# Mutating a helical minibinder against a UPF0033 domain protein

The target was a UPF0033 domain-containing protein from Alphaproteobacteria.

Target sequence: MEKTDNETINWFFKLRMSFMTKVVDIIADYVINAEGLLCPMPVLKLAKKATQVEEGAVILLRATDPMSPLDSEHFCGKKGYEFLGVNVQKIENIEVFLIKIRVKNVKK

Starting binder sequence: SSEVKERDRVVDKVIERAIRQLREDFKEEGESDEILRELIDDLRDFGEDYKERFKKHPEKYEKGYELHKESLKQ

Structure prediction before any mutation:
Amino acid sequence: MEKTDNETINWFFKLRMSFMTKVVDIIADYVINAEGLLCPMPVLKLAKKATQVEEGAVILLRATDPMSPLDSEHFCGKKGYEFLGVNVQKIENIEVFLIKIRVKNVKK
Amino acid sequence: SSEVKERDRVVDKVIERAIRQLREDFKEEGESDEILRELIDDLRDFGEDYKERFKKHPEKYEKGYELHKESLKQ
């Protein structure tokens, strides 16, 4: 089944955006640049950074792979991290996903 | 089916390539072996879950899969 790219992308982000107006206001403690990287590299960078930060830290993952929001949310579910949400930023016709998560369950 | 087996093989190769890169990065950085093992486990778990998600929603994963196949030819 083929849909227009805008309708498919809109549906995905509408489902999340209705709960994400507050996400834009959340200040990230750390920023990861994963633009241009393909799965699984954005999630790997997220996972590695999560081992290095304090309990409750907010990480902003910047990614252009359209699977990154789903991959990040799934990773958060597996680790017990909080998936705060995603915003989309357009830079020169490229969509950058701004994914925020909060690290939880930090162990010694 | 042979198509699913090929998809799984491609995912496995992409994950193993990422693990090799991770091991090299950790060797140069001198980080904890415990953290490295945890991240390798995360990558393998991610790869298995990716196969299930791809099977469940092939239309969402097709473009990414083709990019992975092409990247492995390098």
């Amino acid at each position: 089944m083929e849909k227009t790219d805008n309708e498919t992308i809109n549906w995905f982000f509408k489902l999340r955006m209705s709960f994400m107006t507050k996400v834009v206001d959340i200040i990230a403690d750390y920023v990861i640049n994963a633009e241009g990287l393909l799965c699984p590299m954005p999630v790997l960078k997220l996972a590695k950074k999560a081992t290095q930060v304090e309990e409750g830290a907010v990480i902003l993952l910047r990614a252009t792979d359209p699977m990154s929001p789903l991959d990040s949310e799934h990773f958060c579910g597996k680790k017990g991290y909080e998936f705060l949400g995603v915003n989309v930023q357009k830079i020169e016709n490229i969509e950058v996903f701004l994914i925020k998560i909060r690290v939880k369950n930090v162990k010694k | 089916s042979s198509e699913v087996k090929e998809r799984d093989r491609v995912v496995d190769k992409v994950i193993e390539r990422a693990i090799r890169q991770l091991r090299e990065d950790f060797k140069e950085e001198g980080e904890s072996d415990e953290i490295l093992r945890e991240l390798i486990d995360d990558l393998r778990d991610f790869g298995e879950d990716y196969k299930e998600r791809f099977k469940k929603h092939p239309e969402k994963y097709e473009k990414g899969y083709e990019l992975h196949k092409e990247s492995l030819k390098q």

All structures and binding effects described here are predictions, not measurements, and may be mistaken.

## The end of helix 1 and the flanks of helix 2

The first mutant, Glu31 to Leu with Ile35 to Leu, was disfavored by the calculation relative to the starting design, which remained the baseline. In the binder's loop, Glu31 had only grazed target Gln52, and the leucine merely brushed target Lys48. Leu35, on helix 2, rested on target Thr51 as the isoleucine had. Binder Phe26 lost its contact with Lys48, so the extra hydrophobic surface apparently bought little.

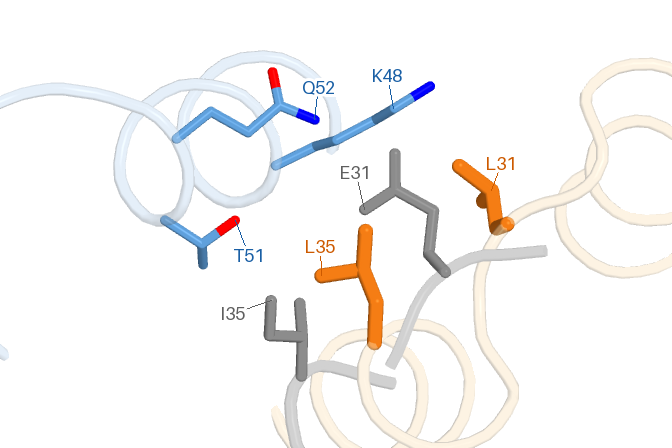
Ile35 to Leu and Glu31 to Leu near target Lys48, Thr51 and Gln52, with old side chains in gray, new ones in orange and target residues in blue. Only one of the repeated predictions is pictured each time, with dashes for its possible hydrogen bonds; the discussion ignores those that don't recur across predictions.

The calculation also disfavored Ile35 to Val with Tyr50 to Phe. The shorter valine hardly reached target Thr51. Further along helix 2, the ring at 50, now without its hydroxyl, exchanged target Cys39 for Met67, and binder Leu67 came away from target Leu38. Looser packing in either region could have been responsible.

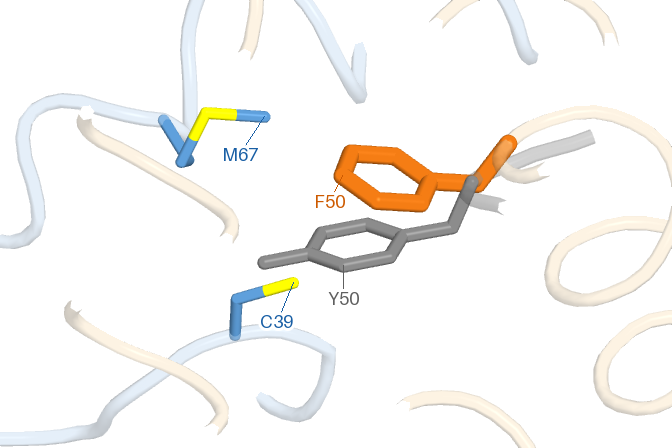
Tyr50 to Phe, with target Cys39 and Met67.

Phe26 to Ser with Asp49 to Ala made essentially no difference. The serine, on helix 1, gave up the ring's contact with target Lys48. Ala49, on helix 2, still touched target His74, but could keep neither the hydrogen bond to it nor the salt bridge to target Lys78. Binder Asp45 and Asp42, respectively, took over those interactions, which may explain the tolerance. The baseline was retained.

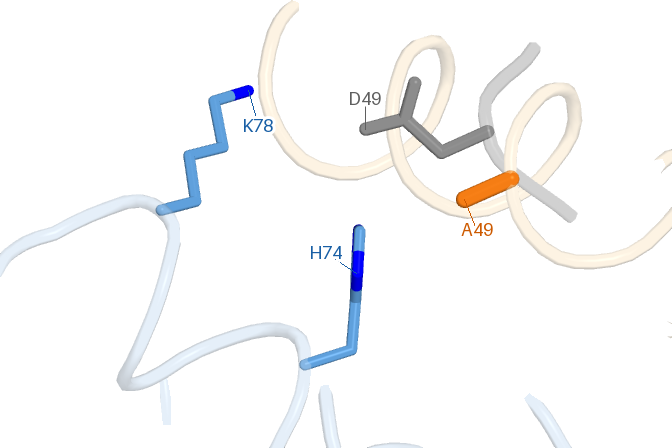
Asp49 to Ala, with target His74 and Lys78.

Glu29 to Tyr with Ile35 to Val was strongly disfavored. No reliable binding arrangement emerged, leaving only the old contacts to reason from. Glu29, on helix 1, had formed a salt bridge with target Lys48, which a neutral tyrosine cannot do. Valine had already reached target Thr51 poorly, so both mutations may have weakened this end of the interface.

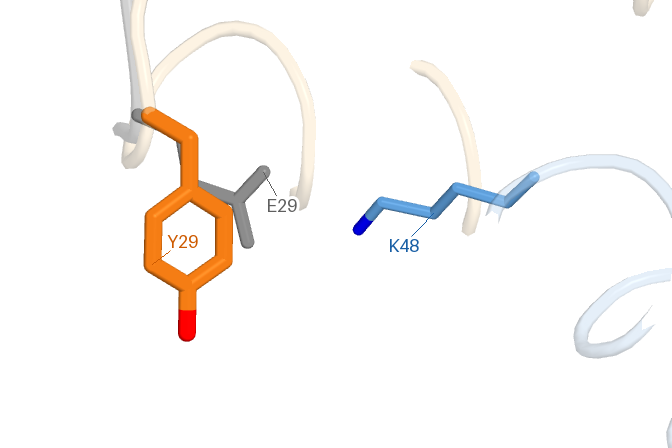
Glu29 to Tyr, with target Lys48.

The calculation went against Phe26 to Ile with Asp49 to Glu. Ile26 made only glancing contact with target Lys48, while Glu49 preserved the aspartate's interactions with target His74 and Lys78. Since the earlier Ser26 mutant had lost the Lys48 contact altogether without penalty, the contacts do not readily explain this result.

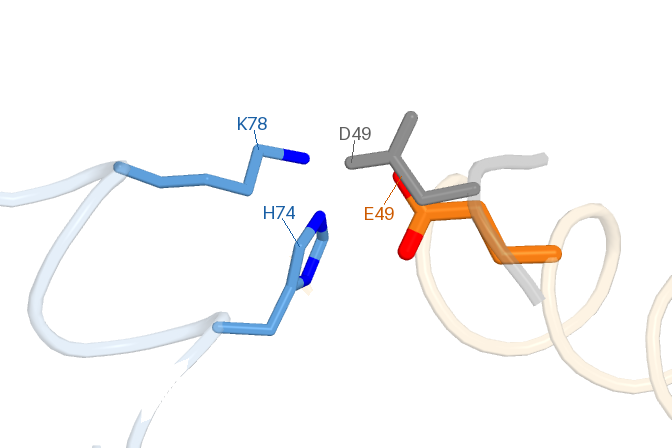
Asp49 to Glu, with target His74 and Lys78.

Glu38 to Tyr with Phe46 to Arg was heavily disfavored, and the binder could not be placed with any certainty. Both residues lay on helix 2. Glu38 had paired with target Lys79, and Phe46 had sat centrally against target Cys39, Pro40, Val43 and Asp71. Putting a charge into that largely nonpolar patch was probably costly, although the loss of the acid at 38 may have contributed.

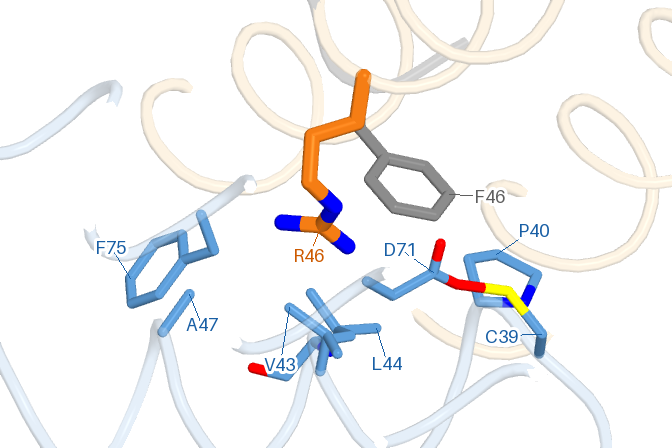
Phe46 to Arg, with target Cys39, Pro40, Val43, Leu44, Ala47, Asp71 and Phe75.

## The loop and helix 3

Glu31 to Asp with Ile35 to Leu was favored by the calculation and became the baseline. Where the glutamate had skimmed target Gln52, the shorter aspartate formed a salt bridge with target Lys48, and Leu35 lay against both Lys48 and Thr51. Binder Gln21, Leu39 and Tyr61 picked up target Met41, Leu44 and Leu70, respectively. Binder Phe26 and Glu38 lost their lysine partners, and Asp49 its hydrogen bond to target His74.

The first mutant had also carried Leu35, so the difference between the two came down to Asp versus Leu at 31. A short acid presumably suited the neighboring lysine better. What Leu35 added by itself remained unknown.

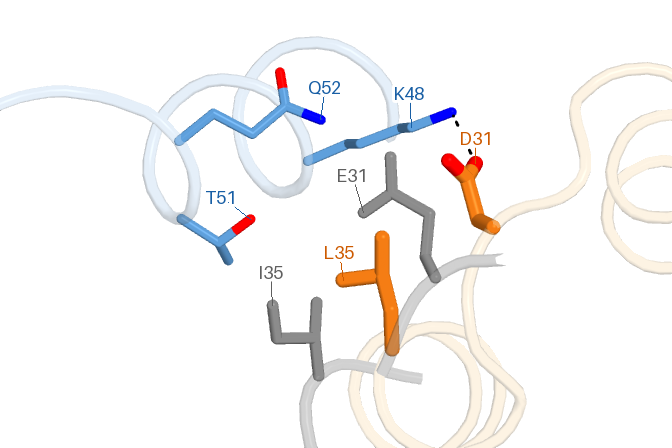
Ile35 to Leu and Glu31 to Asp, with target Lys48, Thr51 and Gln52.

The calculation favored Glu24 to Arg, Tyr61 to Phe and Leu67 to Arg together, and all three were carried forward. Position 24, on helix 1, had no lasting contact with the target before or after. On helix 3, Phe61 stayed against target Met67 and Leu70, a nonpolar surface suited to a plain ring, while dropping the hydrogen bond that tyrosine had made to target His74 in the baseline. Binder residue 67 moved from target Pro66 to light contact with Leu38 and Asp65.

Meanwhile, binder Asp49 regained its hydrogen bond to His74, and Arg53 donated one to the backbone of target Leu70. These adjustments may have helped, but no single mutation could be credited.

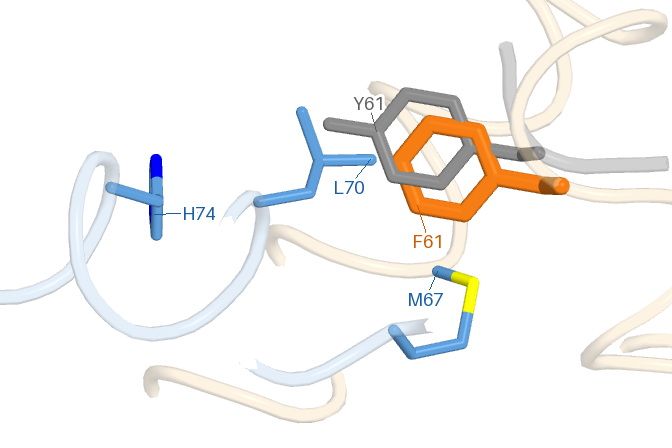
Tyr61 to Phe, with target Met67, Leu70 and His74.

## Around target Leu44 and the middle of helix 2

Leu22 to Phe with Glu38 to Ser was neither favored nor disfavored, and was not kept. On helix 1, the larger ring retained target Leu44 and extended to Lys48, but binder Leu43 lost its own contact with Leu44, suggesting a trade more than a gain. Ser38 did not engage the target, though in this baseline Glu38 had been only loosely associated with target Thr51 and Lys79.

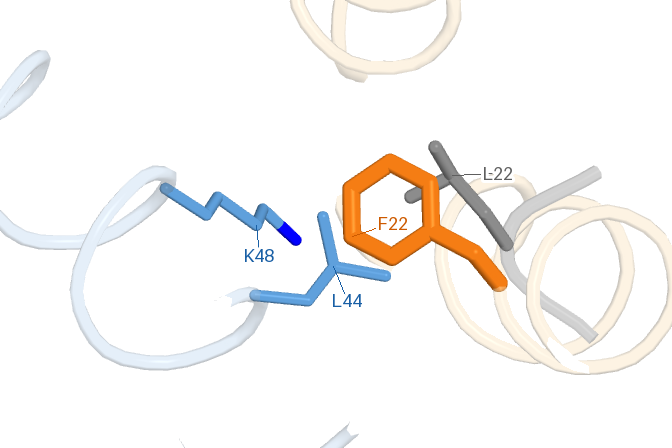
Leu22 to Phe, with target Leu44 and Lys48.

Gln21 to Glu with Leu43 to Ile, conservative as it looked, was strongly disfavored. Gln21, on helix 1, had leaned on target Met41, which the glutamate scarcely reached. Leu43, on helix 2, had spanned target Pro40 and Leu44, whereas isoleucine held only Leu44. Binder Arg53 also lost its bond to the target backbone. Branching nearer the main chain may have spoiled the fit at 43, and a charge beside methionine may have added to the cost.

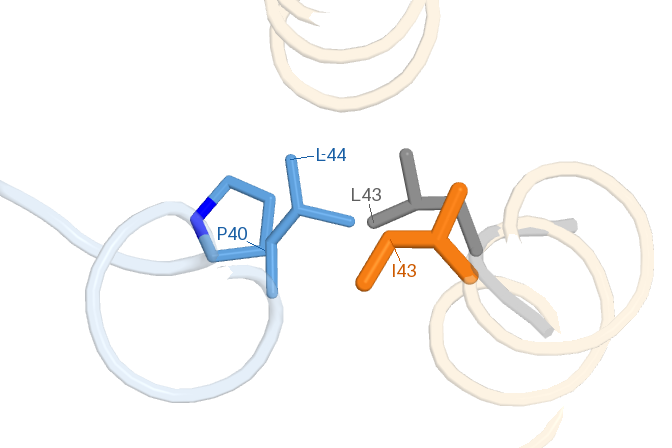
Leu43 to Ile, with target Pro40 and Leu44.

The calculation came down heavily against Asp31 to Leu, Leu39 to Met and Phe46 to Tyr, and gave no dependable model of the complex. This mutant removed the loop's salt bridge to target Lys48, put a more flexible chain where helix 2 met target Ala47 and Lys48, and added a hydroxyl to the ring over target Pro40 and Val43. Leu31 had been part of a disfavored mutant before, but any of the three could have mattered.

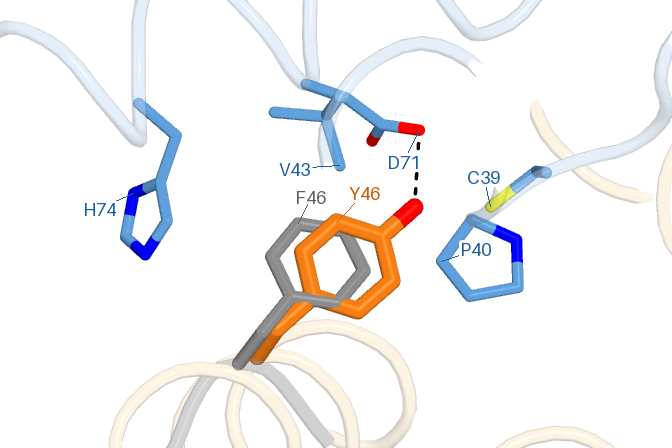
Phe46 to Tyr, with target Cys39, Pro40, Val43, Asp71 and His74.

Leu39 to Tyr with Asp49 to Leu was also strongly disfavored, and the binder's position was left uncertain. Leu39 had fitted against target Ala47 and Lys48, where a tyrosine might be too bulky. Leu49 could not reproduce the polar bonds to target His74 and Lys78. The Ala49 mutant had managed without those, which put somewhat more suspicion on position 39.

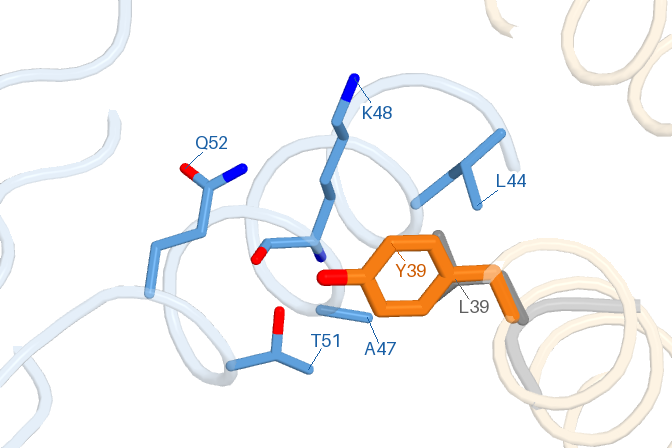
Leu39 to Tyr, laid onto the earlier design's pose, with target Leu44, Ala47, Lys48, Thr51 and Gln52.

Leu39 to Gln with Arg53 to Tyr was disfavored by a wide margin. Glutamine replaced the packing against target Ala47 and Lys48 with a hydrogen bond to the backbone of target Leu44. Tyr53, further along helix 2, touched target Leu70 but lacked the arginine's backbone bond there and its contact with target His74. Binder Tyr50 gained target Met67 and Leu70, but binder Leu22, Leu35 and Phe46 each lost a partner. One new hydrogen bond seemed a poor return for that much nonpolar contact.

## Brief
A verbatim transcription is required: the first line of the listing, the line containing "The target was", and every line between them.

## Response to the exercise
# Mutating a helical minibinder against a UPF0033 domain protein

The target was a UPF0033 domain-containing protein from Alphaproteobacteria.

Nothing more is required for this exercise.